我的中学物理老师刘永旺 (家住师院之六)

上世纪50年代,西北师院附中作为西北师范学院学生的实习学校,与师院的关系非常密切,一度还由西北师范学院直接领导和管理。

我上高中那几年,师院附中的校长由师院教育系的吕方教授担任,教务主任由师院外语系的李森老师担任。

附中的任课教师,不少是分配来的西北师院的优秀毕业生;附中教师短缺的时候,请师院教师来代课;不少附中的老师后来也有机会调到西北师范学院工作,做了大学老师。实习教师年年有,各课程都有。
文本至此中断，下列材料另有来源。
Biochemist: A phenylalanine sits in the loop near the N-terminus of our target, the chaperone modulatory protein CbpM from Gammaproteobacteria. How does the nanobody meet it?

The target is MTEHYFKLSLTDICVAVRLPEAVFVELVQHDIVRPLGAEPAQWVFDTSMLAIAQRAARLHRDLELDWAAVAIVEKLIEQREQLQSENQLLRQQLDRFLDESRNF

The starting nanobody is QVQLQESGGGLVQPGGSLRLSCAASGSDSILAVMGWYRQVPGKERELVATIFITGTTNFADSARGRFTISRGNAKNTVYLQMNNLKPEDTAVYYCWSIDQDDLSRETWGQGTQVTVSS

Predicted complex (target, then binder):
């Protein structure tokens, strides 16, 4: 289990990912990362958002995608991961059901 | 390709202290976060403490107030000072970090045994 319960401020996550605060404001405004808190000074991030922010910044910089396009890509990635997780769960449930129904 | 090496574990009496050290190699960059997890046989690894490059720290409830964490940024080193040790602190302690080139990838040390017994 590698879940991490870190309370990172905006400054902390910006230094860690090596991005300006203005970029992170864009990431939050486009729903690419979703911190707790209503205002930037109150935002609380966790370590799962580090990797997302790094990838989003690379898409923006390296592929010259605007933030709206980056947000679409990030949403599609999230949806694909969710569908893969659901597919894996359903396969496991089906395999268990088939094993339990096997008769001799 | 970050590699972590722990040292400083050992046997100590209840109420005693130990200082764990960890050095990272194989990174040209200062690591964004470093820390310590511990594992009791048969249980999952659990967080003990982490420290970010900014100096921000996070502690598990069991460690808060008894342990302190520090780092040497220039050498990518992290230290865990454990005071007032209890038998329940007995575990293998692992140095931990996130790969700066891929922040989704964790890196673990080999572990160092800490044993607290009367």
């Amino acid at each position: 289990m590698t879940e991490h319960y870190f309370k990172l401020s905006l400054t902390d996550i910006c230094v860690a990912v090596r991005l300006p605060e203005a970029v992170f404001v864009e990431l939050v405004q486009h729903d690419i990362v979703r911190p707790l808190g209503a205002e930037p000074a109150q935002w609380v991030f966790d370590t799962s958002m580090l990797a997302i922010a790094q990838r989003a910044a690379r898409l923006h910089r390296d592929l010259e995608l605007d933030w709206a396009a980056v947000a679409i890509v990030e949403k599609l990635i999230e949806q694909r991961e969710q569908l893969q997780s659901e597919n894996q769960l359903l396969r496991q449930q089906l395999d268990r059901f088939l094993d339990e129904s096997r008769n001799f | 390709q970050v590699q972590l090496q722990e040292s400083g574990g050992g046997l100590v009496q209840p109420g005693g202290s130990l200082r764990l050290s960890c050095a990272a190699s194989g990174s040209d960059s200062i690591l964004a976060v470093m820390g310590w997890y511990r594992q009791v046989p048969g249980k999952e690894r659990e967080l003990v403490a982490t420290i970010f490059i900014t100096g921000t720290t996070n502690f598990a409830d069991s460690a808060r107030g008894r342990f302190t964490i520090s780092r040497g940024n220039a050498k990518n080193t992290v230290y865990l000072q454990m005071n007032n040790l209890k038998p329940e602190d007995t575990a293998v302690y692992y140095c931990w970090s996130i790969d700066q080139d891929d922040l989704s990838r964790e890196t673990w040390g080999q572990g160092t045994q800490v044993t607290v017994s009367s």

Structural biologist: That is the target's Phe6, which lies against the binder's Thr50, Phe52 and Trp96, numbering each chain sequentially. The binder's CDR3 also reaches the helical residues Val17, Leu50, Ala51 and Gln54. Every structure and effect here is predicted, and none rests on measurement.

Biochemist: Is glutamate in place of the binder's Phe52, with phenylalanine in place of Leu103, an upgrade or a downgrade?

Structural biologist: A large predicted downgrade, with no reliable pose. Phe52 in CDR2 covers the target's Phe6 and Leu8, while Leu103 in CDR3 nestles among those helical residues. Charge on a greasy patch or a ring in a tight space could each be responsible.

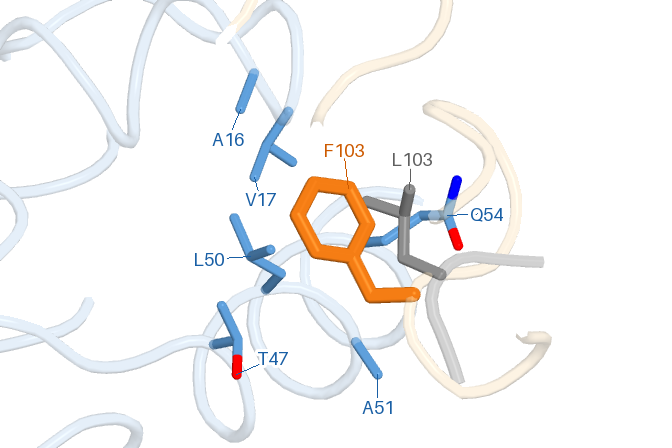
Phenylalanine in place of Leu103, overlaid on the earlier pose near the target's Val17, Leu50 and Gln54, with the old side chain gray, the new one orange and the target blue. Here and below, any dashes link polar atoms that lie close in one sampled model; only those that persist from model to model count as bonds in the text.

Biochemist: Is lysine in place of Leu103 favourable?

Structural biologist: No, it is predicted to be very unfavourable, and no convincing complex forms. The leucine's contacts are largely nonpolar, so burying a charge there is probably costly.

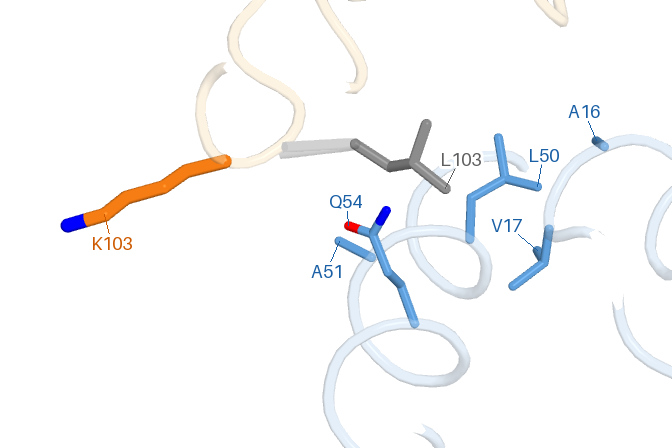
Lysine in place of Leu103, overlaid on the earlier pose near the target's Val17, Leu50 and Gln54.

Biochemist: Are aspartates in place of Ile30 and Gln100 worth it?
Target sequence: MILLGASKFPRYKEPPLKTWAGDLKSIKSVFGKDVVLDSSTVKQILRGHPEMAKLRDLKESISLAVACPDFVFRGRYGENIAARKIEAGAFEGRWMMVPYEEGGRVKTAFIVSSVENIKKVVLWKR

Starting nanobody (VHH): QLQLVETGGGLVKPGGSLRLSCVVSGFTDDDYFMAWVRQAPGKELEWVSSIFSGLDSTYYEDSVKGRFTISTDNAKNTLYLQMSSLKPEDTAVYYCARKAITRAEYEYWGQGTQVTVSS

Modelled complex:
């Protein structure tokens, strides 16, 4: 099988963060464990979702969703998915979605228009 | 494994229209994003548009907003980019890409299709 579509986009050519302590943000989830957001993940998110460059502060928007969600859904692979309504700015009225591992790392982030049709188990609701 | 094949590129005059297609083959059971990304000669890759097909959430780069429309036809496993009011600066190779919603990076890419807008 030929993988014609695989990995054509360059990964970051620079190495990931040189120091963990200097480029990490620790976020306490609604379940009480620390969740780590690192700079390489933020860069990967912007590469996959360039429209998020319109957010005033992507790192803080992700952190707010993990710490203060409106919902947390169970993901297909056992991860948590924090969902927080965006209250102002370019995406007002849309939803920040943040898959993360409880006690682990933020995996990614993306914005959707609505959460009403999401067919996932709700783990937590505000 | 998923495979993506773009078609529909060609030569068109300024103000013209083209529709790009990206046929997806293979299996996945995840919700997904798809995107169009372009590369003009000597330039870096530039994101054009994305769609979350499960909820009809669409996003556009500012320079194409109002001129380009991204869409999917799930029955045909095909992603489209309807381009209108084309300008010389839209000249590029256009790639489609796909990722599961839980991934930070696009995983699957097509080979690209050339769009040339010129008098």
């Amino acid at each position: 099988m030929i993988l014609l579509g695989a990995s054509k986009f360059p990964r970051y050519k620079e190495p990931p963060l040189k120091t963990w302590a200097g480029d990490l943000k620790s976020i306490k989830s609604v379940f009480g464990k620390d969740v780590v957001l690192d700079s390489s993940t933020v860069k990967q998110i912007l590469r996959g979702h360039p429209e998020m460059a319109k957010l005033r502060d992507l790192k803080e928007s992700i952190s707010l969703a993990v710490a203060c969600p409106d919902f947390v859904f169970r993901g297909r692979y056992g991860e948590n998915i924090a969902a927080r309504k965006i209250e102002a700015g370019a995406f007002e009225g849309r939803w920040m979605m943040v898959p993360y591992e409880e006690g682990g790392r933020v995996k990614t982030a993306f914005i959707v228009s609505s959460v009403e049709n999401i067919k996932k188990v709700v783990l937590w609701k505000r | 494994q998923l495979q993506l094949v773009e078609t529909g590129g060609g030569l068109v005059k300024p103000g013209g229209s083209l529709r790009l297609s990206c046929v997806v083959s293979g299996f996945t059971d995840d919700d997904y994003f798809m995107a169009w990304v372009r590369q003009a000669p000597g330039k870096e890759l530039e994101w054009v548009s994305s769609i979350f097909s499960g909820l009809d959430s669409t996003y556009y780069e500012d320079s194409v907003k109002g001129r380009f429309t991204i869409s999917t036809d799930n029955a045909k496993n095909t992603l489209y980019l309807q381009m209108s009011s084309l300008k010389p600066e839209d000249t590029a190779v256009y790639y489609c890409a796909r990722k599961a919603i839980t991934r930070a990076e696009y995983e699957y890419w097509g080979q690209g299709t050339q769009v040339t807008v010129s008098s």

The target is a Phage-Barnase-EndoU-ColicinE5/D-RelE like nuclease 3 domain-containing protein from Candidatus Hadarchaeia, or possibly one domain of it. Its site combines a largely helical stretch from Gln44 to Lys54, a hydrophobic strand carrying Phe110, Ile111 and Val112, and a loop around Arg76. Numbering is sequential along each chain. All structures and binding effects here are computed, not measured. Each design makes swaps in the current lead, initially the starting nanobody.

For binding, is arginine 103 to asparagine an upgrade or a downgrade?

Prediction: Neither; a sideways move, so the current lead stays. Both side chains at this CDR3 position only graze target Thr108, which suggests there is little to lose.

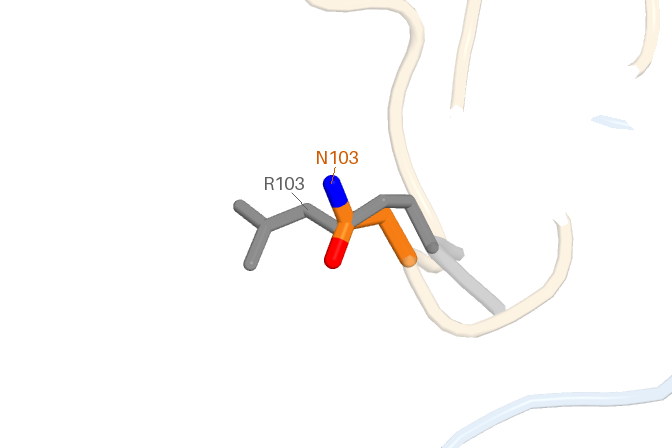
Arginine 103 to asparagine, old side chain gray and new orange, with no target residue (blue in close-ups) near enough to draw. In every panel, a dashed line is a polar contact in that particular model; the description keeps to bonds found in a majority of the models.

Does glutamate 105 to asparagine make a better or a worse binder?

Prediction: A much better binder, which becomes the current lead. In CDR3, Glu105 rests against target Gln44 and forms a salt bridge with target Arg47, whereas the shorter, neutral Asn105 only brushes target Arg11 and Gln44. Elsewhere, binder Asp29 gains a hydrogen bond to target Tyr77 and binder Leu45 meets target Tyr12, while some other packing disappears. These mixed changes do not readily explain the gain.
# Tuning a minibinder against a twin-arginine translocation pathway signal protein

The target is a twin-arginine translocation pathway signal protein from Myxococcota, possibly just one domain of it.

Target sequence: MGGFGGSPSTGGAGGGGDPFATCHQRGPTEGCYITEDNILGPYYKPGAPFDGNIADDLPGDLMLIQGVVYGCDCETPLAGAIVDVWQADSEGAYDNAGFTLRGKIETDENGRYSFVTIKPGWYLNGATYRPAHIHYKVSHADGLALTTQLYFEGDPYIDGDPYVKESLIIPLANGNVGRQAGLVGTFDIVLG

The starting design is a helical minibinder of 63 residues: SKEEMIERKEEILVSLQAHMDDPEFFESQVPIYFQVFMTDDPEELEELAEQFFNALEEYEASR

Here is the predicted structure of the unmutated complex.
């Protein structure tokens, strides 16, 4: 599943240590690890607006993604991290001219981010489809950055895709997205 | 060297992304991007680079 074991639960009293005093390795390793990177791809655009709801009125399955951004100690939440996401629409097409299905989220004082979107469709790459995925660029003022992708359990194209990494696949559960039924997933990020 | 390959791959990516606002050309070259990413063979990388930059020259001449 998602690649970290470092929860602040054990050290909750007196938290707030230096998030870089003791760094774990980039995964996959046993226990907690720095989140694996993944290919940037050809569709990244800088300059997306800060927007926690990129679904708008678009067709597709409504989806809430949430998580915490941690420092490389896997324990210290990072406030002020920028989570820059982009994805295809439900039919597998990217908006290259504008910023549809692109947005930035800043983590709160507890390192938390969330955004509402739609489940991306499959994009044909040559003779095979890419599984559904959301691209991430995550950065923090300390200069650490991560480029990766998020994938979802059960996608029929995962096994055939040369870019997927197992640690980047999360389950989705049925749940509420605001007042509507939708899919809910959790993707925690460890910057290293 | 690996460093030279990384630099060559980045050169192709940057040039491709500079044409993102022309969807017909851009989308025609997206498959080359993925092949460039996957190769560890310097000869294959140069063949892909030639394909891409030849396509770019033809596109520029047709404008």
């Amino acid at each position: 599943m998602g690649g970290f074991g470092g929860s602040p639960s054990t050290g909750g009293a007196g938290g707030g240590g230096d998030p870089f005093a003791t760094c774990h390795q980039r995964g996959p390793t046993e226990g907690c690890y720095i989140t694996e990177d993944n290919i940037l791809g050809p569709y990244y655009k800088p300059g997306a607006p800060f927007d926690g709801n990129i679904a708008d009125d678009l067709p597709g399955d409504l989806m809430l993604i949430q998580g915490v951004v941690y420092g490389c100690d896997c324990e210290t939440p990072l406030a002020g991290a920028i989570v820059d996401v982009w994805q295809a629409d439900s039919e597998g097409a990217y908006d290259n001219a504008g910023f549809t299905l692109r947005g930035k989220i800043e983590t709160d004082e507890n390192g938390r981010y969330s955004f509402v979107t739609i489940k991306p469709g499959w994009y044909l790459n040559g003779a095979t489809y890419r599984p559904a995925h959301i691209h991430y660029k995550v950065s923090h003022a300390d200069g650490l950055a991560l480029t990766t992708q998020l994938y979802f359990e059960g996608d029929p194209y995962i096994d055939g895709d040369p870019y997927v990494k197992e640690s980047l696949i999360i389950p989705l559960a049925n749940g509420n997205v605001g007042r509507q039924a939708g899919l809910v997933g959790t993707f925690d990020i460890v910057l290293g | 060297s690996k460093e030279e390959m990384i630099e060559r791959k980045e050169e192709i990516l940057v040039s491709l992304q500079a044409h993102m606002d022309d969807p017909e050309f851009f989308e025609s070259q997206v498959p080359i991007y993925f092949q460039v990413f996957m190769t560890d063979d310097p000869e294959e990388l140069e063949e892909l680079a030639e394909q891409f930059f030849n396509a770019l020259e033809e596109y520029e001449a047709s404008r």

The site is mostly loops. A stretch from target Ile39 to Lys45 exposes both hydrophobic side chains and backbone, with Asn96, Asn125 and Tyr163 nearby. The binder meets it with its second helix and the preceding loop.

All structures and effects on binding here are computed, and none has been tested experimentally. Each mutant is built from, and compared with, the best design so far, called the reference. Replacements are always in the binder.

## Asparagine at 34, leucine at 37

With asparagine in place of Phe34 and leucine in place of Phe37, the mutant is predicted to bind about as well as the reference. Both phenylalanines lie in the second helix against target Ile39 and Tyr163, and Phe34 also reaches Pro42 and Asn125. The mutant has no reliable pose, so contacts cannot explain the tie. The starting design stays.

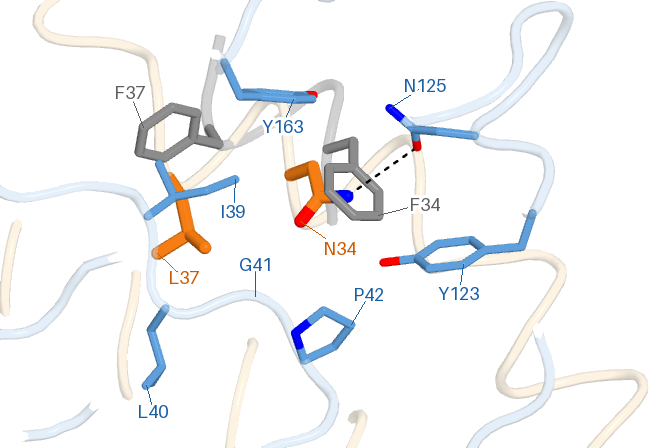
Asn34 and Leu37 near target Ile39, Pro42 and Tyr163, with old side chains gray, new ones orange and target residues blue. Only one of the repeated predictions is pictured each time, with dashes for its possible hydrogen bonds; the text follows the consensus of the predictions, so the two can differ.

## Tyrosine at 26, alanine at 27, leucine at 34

附中的老师各有不同个性和特点,但是工作都非常认真负责,教学质量普遍比较高,高考升学率在全省名列前茅。因为寄宿制,师生同在学校吃住,课上课下朝夕相处,同学之间、师生之间相互了解,关系比较融洽;加上五十年代中期以前,学校里没有那么多的政治运动,教师一心教书育人,学生一心向学,风气很好,影响着每一个人。
 
初二开始学物理,教我们物理的是刘永旺老师,他1951年刚刚从西北师院物理系毕业、分配到附中当教师,应该是1947年或以前入学的大学生。我们初二年级的这些同学是他的第一批学生。1953年秋,我们升入高中,刘老师还是教我们年级,直到高中毕业。全年级79名学生分为两班,他是我们甲班的班主任。
 
刘永旺老师,高高胖胖,人特别和善,说普通话带很重河南口音。和李森老师一样,刘老师和学生谈话的时候也总是面带笑容,批评人也只是讲道理,从不说重话。稍后知道,他是基督教徒,不知道是否相关。
 
初学物理,常觉得物理定律、定理比较抽象,刘老师上物理课做很多演示,尽量演给你看。为此,他经常去师院物理系借演示仪器,往返借还,不嫌麻烦。刘老师喜欢举例,除了课本上的例子,还善用生活中常见现像举例,直观生动,令人印象深刻,有一些至今不忘。
 
初中讲牛顿第三定律,作用力和反作用力方向相反大小相等的时候,他和一个同学各拿一个弹簧秤,互相钩住、拉开、各自读数。看到两个弹簧秤的读数都是250克重时,刘老师用他那河南普通话一字一顿地做总结:“你也二百五,我也二百五,俺俩都是二百五”,全班同学大笑,都相信并且记住了这个定律。
 
50年代初期,在兰州,人们出行主要靠马车,马车也是从黄河里拉水、运送日常物资的主要运输工具。刘老师说,你们去注意一下,一辆三匹马拉的马车,中间驾辕的那匹马是掌握方向的,在平路上,旁边的两匹马不用很大的力气,比较闲散。遇到上坡路段,就可以看到,三匹马一起用力,旁边两匹马还尽量往中间挤靠,因为用同样大小的力,分力之间的夹角越小,合力就越大。
 
兰州冬天很冷,建国后有很多年没有暖气,每个教室里配备有一个烧煤砖的铁炉子(有烟囱通室外),用于取暖,炉子上坐一个铁皮水壶烧水。讲热学时,刘永旺老师用炉子上的水壶举例说明,水从液态转化为气态的过程中要吸收热量。他说水壶里的水温升高到某确定温度(沸点)时,壶底会产生很多汽泡,升到水表面,即为沸腾(汽化)现象。由于沸腾过程会带走很多热量(汽化热),所以,刚离开火炉、还在沸腾的水壶,壶底温度较低(低于沸点),不会很烫手。时间略久水不再沸腾,壶底温度与水温相同时就会觉得烫手。刘老师让一个同学提起水壶,嘱咐任何情况不能放手,问:哪位同学愿意上来摸摸壶底?
 
我自忖有些不敢,一个平时有点愣的男生上去了,没想到的是,他手心向上直接就贴到壶底上去了,大家惊叫起来,他说不太烫。这个动作大概也远出乎刘老师的意料,他连叹“哎呀呀呀。。。呀呀”,我们都以为,他会先用手指去试一下,赶紧收回,然后再次触碰。后来看他的手掌,有些发红,说热是热的,在可承受范围。那同学得了个外号“夯(意‘憨’)着哩”。我想,刘老师自己不知试过多少次了。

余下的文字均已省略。